NHKの「プロフェッショナル仕事の流儀」という番組で、宮崎駿さんが「面倒くさくないとこで生きてると、面倒くさいのはうらやましいなと思うんです」ということを言っていて、その言葉の意味を最近よく考えます。

たしかに、僕らっていうのは、日々、面倒くさいことに囲まれて生きているわけで、できればそういったことは避けたいものですよね。

でも、そういった面倒事を一切なくしてしまったら、僕らの生活はものすごく空虚で中身のない退屈な毎日になってしまうでしょう。

実際、僕の学生時代の夏休みなんかは、そんなかんじでした^^;

自分は面倒くさがりということもあって、最初のうちはダラダラすることを楽しんでいたのですが、しばらくするとそれも飽きてくるんですよね。

あるいは違う例を挙げると、ここ数年でキャンプが流行っているみたいですが、あれだって面倒くさいことの塊でしょう。

わざわざ山奥に行って、テントを組み立てて、自分で火を起こして…。

これらはすべて自分でやらなくても、家の中で電気・ガス・水道を使えば済んでしまうことですよね。

でも、それが楽しいわけです。

だから、僕らは面倒くさいことを他人やテクノロジーに解決してもらって、そうして余った時間を使い、わざわざ別の面倒くさいことをやって楽しんでいるんですね。

で、そういったことから、僕は「面倒くさい」と「幸せ」というのは切り離せない関係にあるんじゃないか?と思うわけです。

かの有名な哲学者であるアリストテレスは、幸福の定義を「理性に基づく活動である」と言いました。

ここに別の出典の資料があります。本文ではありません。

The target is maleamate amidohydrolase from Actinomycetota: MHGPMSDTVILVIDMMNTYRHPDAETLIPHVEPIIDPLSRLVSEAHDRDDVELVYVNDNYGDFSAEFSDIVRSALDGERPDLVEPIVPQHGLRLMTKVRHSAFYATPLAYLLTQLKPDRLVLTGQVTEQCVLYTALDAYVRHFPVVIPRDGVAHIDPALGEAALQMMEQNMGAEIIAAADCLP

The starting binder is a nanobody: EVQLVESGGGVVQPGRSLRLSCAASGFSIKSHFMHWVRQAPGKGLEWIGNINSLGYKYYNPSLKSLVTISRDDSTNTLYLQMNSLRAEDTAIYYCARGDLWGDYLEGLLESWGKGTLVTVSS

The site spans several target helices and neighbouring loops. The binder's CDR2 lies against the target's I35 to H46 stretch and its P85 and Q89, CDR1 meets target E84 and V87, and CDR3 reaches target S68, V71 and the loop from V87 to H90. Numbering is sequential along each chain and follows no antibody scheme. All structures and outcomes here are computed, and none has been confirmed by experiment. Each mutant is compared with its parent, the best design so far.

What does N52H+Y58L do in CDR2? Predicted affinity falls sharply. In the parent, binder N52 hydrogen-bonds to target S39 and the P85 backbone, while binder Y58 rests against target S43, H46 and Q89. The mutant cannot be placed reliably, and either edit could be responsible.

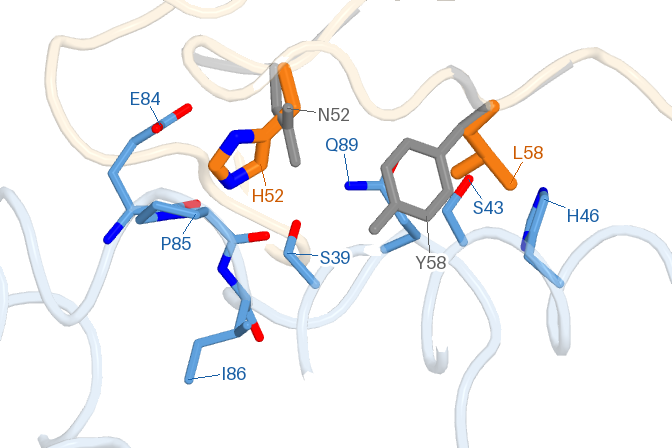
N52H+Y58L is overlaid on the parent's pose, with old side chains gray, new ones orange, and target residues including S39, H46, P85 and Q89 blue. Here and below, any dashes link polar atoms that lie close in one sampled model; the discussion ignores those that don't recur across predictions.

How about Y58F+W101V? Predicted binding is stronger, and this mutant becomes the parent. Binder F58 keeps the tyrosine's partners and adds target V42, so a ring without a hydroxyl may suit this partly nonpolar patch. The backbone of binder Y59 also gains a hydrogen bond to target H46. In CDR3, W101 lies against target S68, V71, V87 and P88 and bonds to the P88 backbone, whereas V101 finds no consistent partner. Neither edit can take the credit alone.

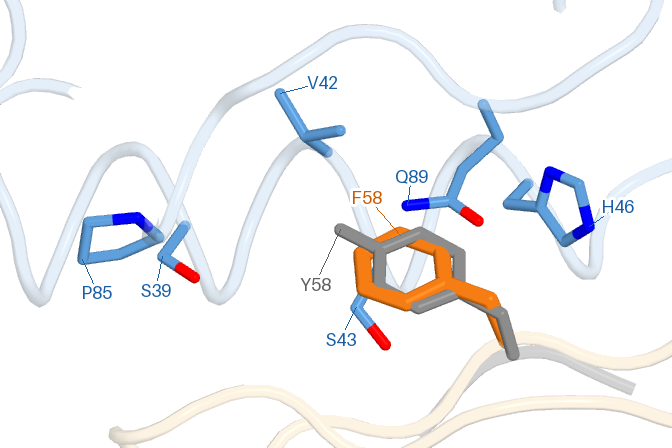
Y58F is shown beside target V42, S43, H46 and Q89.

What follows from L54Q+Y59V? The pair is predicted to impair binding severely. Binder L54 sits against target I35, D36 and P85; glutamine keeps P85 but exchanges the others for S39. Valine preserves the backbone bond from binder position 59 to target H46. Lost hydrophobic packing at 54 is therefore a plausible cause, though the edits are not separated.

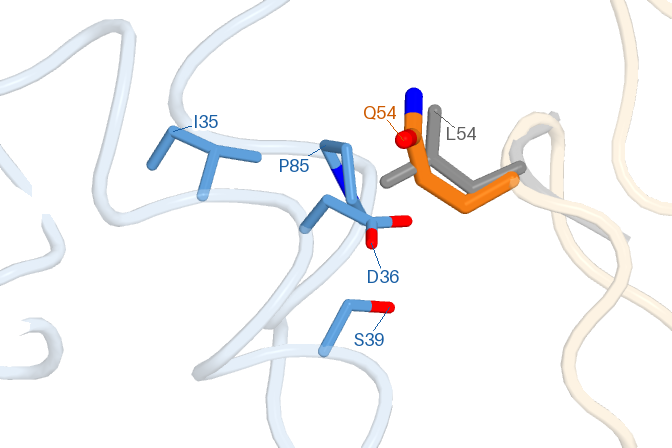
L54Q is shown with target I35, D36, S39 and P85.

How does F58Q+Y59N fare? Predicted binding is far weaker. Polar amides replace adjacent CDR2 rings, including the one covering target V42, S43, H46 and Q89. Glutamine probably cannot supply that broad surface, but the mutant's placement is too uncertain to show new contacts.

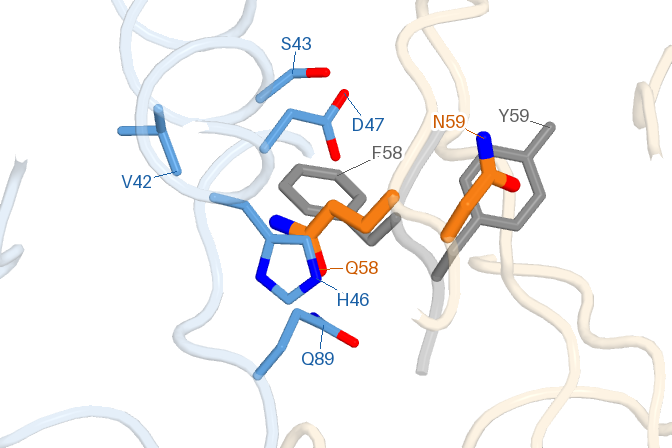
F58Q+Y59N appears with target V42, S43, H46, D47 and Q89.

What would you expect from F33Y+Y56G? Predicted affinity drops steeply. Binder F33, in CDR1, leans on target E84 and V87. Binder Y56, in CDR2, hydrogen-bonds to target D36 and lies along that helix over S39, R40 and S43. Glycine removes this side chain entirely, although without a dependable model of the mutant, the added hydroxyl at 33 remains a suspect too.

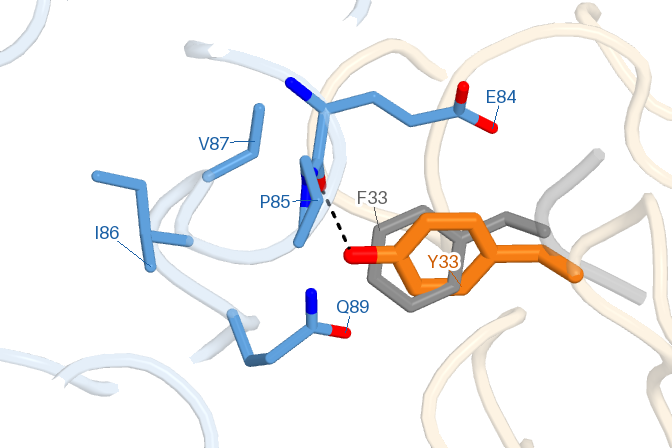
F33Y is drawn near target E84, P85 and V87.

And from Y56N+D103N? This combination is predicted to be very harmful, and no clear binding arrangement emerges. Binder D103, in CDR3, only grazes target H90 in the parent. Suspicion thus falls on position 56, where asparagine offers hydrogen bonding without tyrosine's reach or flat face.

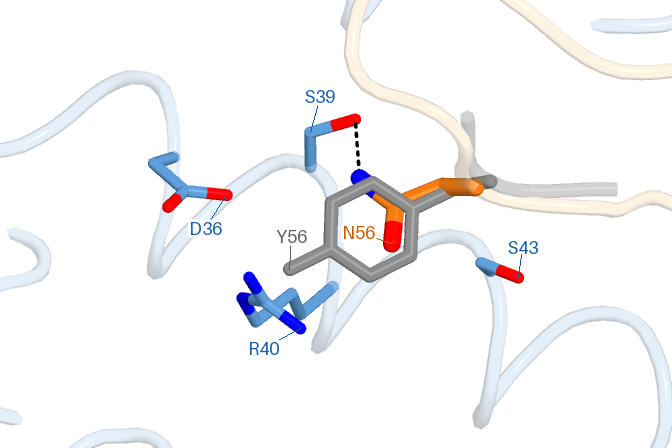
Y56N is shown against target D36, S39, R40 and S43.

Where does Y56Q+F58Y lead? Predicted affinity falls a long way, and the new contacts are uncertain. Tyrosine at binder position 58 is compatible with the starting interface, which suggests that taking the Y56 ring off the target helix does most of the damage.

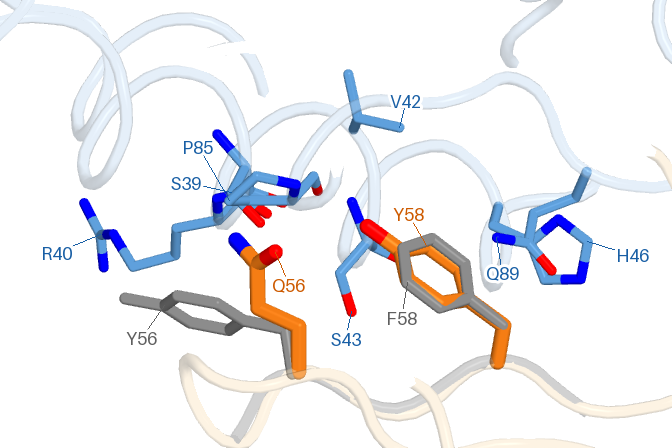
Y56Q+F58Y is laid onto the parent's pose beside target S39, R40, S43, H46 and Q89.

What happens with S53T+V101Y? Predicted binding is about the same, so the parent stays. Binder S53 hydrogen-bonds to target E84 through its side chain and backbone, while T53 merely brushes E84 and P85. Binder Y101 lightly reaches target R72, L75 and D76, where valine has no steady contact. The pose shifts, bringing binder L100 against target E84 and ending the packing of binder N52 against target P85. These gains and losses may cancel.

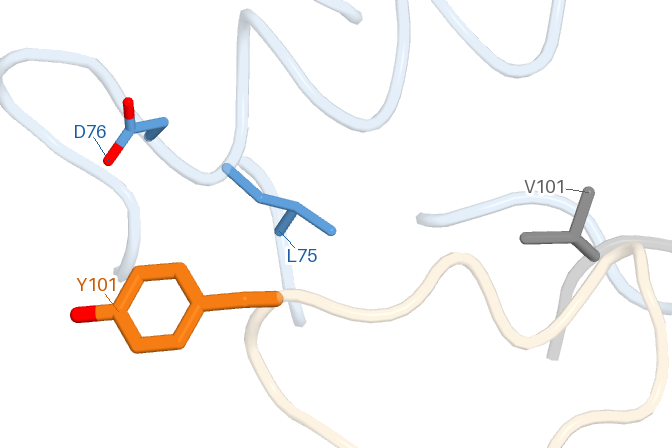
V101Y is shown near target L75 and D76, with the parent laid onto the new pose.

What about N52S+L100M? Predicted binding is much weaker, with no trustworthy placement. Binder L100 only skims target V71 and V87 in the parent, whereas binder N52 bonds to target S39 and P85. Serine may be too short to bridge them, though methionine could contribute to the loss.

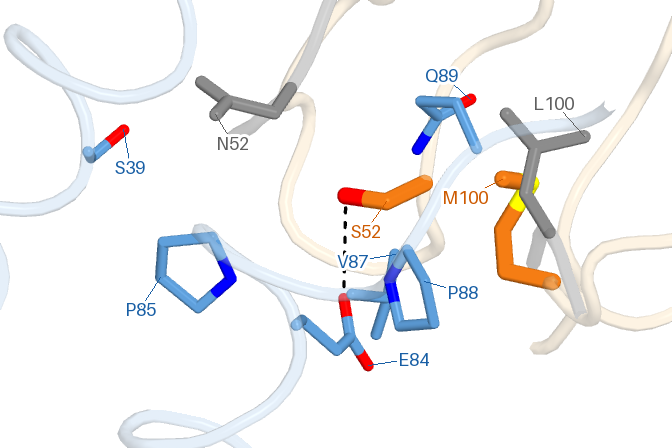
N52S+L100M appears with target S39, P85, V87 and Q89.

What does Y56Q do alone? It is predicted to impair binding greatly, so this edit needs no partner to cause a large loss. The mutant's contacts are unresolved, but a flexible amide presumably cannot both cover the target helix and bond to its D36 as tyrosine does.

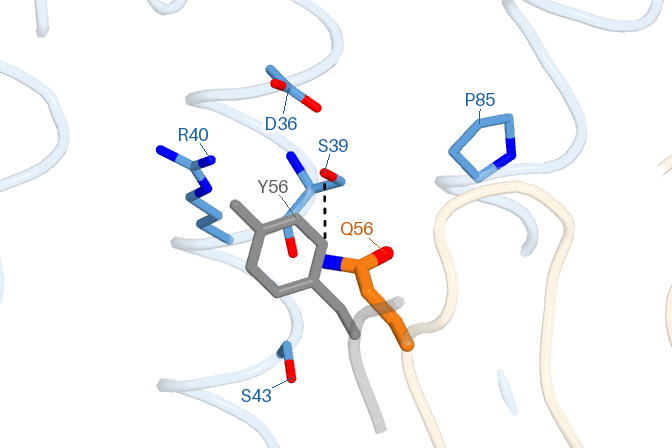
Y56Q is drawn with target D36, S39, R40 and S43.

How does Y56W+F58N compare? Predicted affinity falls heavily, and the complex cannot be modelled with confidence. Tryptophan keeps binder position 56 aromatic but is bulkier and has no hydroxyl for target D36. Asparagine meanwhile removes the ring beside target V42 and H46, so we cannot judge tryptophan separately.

ちなみに、ここでいう「理性に基づく活動」というのは、ダラダラしながらテレビを見るといったことではなく、さっきのキャンプのように、自分から積極的に動くことで面白さを作り出していくような活動のことを言います。

つまりは、面倒くさいことですね。

だから、彼が言いたいのは、「面倒な気持ちを我慢して、コツコツ継続して積み重ねていくこと自体が、幸せなことなんだよ」ということだと思うんです。

そういったことを踏まえると、勉強が得意な人にありがちなのですが、汗をかかずにスマートに頭で考えるだけで物事を済ませる習慣がついたらダメですね。

やっぱり「自分が生きている」という実感は、目の前の面倒くさいことを、それこそウンザリしながらも少しずつこなしていかないと、手に入らないんじゃないかな…なんて思いました。